=== RECORDED DATA ===
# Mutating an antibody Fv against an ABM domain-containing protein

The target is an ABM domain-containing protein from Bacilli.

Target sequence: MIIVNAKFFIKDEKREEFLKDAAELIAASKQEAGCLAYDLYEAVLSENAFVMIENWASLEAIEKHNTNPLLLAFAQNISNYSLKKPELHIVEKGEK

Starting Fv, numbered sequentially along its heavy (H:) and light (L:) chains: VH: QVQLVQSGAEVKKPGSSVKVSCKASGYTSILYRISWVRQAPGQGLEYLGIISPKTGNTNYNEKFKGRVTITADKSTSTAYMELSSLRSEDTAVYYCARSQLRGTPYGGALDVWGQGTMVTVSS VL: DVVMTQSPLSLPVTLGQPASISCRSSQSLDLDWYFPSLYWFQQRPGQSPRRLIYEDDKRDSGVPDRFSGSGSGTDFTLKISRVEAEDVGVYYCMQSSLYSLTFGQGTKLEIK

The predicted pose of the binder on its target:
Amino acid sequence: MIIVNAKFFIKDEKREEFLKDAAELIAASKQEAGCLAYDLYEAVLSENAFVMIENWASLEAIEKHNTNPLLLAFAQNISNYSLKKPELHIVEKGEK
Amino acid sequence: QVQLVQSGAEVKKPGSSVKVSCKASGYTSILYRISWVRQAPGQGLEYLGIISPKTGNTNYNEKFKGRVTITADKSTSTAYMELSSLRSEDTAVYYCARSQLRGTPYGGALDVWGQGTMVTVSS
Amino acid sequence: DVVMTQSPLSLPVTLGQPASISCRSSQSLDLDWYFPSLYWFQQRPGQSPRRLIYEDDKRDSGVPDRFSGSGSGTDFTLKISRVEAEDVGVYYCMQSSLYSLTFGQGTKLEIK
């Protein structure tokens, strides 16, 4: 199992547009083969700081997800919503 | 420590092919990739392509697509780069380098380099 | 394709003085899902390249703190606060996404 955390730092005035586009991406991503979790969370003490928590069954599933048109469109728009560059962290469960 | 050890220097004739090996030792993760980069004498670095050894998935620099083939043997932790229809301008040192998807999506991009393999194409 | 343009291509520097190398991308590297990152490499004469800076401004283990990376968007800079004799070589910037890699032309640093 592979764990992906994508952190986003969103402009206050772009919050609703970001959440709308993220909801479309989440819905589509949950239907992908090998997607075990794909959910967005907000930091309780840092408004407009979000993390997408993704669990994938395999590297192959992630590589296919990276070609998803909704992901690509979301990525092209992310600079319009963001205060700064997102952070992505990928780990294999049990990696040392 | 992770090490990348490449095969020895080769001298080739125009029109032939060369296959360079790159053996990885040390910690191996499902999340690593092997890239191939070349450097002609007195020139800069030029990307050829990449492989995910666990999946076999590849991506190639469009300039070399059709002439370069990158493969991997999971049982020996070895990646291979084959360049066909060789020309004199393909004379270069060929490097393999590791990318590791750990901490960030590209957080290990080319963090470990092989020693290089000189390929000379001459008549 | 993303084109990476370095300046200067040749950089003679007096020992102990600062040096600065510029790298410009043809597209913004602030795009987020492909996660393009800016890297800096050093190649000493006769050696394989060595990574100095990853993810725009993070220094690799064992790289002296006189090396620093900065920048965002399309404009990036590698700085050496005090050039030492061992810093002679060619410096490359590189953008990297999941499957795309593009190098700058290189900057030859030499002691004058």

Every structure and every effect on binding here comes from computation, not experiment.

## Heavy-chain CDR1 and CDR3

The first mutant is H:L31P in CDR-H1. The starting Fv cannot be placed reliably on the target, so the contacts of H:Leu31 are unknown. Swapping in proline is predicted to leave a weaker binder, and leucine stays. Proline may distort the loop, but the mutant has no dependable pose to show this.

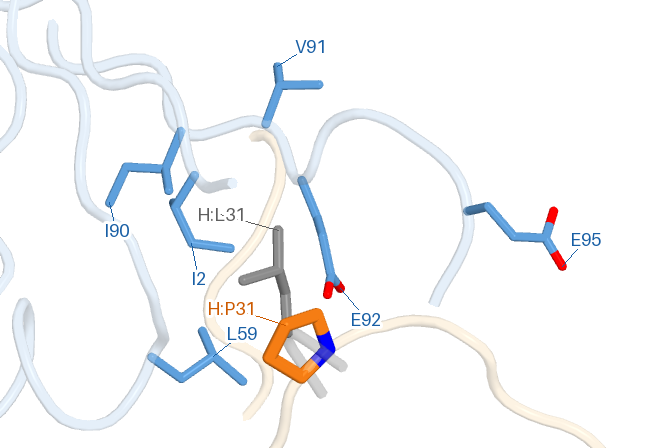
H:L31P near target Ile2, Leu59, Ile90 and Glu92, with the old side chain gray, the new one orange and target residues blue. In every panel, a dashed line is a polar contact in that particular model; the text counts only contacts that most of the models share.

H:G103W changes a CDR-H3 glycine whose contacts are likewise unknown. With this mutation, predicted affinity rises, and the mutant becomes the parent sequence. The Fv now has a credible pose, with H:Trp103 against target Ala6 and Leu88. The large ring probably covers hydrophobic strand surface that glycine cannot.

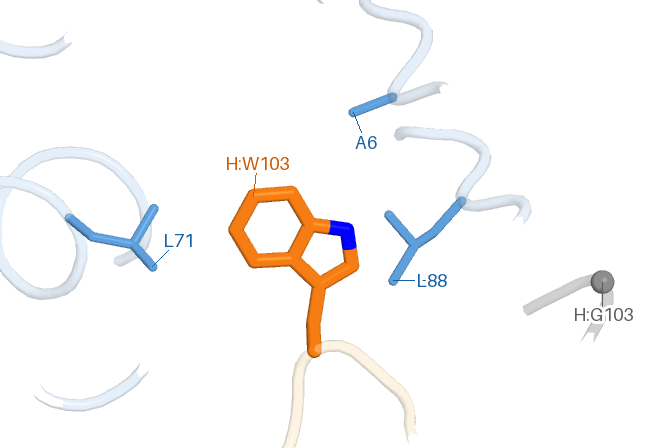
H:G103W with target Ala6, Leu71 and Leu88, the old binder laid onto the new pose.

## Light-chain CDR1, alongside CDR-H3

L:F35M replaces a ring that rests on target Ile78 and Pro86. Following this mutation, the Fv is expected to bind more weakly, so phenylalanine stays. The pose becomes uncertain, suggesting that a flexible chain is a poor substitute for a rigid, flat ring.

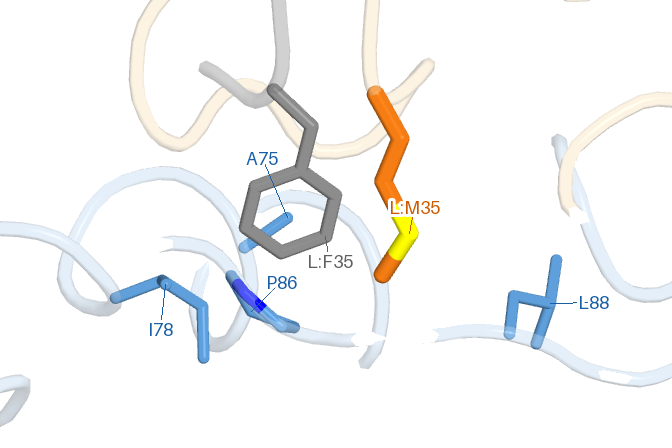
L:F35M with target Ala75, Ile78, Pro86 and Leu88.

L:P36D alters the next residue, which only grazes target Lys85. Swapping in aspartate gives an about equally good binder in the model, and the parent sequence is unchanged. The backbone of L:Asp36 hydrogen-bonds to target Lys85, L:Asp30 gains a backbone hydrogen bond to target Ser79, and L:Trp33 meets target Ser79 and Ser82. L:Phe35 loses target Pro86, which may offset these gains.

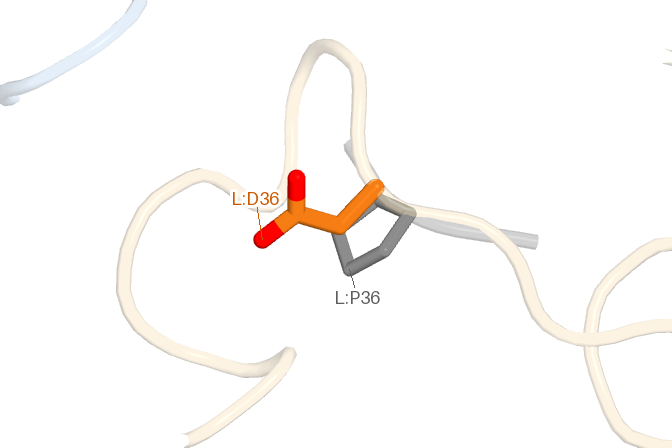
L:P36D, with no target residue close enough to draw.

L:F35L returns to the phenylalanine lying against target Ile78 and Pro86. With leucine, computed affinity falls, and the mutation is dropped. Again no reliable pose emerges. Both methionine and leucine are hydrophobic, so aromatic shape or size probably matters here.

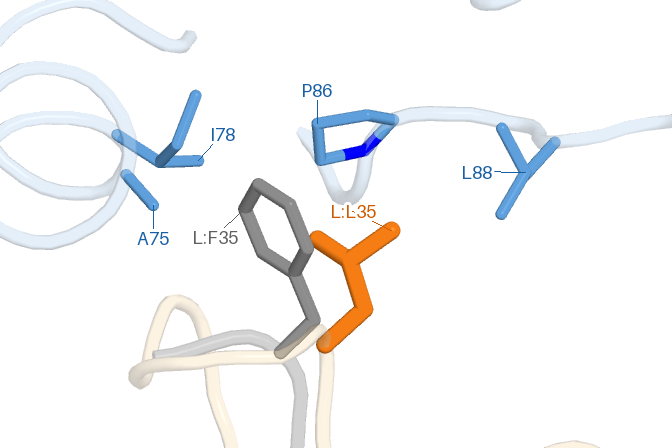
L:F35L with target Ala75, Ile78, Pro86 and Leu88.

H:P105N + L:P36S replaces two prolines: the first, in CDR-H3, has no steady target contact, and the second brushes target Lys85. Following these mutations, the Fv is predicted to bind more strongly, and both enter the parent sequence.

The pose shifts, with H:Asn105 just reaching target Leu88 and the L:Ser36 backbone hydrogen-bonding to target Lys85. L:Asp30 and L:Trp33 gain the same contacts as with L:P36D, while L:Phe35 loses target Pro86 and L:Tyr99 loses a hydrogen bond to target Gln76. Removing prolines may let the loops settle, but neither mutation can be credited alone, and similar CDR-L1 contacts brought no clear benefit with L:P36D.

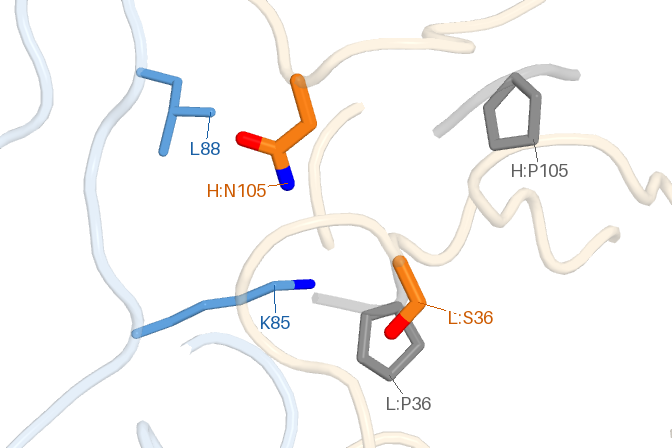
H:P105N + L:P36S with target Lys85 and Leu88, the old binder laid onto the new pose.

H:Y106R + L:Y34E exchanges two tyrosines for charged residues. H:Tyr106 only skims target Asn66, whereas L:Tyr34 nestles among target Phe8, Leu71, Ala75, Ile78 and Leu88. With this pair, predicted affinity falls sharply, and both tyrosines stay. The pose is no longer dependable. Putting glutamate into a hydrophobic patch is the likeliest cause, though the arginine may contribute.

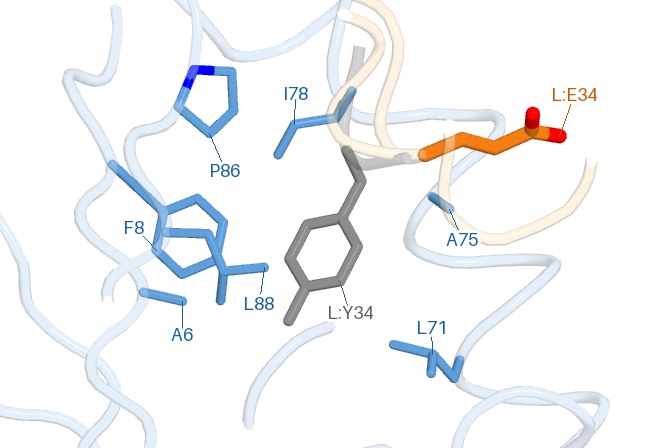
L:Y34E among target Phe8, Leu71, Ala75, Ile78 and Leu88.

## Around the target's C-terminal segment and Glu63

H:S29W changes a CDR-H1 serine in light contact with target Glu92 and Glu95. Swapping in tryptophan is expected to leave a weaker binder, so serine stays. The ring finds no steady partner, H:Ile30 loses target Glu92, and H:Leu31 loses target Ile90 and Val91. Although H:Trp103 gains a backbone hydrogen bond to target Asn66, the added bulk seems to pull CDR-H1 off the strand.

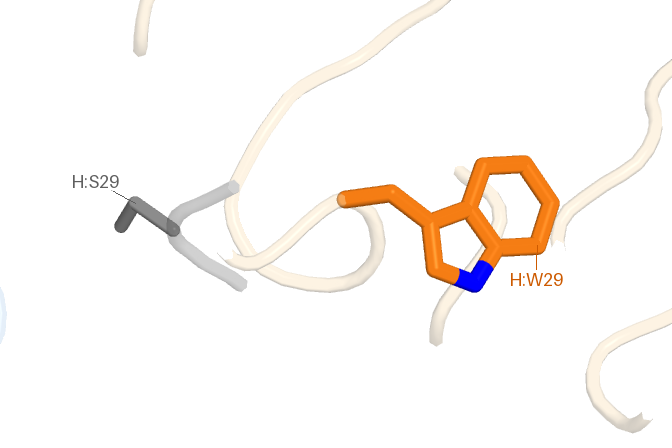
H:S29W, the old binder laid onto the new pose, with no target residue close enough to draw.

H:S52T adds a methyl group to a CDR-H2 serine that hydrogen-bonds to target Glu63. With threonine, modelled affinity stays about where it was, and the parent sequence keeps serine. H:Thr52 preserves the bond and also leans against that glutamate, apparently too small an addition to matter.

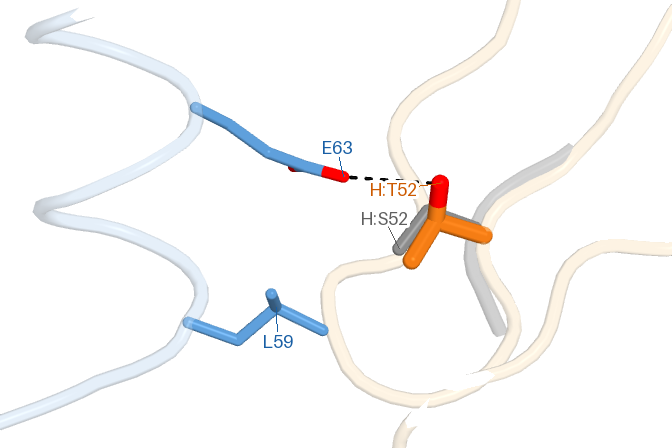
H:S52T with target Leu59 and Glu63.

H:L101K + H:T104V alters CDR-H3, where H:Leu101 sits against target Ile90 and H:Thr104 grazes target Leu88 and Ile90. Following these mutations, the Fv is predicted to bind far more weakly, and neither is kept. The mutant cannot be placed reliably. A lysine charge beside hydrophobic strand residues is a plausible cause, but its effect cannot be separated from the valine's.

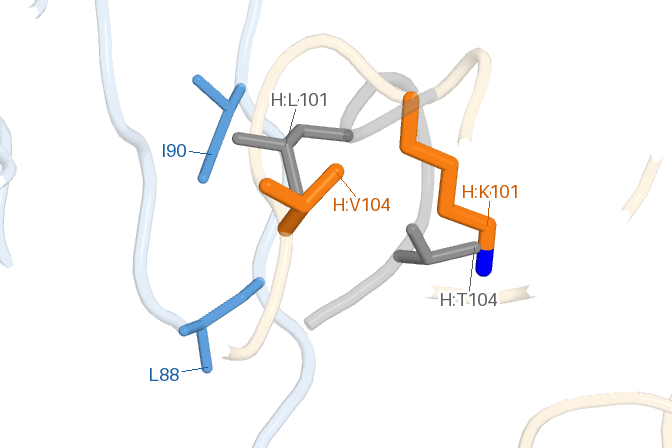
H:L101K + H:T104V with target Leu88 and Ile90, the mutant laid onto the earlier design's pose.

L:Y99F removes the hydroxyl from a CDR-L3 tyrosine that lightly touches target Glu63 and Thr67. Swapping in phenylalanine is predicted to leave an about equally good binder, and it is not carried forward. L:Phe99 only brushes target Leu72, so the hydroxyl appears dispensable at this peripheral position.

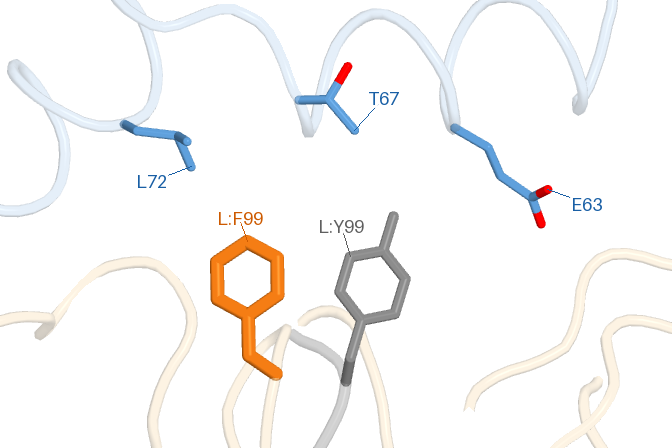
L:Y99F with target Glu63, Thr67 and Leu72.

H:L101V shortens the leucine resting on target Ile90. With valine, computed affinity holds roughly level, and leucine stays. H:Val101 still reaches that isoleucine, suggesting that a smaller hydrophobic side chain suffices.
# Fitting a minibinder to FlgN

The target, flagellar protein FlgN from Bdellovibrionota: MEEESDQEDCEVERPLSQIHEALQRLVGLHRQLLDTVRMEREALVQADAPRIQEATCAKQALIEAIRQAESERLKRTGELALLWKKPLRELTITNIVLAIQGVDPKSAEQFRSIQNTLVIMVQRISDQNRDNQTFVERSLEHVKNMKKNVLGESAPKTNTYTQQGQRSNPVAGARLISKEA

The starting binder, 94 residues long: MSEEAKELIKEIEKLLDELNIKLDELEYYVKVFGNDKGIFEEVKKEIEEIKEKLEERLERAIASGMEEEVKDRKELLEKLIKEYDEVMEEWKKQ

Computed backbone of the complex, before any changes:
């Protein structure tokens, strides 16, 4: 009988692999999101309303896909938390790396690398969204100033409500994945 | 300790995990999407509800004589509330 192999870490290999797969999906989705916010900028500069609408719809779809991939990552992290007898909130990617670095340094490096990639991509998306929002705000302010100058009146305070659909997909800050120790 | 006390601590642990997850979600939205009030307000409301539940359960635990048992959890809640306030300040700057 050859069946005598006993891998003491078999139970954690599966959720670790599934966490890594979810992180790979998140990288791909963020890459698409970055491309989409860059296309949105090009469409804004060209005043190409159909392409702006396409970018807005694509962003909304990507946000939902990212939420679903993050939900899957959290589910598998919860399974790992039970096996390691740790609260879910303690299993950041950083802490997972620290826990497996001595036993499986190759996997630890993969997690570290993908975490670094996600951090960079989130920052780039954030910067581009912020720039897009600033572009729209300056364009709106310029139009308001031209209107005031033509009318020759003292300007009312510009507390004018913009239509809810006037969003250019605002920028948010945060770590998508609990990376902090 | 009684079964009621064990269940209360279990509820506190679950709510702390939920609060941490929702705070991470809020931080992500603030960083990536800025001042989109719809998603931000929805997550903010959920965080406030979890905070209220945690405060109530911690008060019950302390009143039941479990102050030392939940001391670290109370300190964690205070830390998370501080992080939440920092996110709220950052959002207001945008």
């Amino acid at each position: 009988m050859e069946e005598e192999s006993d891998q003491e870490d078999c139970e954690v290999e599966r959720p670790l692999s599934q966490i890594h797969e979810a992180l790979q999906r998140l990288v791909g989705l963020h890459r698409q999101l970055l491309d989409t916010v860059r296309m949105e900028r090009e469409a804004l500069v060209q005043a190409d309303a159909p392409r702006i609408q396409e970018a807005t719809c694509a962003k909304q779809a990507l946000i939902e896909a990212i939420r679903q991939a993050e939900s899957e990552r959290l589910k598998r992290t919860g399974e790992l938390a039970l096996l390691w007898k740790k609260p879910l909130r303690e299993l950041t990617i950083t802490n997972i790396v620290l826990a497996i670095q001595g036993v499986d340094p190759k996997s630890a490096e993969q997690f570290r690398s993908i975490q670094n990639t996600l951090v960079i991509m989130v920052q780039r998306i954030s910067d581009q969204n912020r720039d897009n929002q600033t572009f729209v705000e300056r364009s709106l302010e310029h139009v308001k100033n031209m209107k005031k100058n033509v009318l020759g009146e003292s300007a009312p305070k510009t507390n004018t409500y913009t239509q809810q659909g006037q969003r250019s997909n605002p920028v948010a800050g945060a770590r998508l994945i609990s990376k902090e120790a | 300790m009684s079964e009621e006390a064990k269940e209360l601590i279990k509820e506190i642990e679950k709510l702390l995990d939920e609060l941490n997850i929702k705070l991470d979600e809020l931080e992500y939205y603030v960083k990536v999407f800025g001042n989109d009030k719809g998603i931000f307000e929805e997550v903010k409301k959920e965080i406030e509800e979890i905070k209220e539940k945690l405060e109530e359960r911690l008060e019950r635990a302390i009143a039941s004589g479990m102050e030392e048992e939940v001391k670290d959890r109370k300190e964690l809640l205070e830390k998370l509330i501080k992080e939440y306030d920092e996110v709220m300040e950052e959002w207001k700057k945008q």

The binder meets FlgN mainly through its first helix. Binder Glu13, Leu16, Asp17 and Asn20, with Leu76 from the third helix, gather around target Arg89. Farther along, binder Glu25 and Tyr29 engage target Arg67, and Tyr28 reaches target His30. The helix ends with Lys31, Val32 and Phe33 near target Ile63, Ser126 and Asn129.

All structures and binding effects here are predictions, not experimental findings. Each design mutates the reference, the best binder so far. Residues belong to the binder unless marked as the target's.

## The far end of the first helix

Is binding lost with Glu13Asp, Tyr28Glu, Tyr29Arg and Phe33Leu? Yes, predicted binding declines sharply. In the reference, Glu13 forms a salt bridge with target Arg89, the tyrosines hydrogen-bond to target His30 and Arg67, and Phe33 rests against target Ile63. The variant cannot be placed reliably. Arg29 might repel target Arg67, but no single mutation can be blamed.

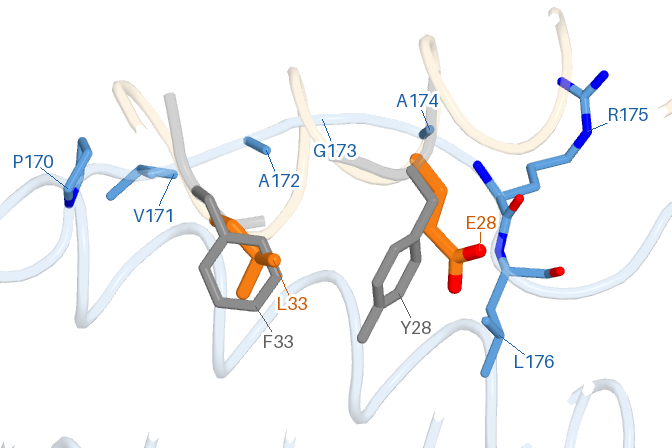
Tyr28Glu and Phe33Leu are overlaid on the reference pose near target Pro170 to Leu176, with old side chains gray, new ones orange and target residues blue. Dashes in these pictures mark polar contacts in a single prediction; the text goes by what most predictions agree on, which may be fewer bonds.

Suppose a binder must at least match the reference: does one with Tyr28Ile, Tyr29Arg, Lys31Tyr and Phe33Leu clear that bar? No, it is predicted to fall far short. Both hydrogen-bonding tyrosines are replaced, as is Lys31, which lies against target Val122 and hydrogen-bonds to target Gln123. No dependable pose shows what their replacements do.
===
TRY IT.
Since only part of the listing is wanted, copy exactly the lines from the one holding "L:Y99F with target Glu63, Thr67 and Leu72." to the one holding "The target, flagellar", both included.

SOLUTION TO THIS PROBLEM.
L:Y99F with target Glu63, Thr67 and Leu72.

H:L101V shortens the leucine resting on target Ile90. With valine, computed affinity holds roughly level, and leucine stays. H:Val101 still reaches that isoleucine, suggesting that a smaller hydrophobic side chain suffices.
# Fitting a minibinder to FlgN

The target, flagellar protein FlgN from Bdellovibrionota: MEEESDQEDCEVERPLSQIHEALQRLVGLHRQLLDTVRMEREALVQADAPRIQEATCAKQALIEAIRQAESERLKRTGELALLWKKPLRELTITNIVLAIQGVDPKSAEQFRSIQNTLVIMVQRISDQNRDNQTFVERSLEHVKNMKKNVLGESAPKTNTYTQQGQRSNPVAGARLISKEA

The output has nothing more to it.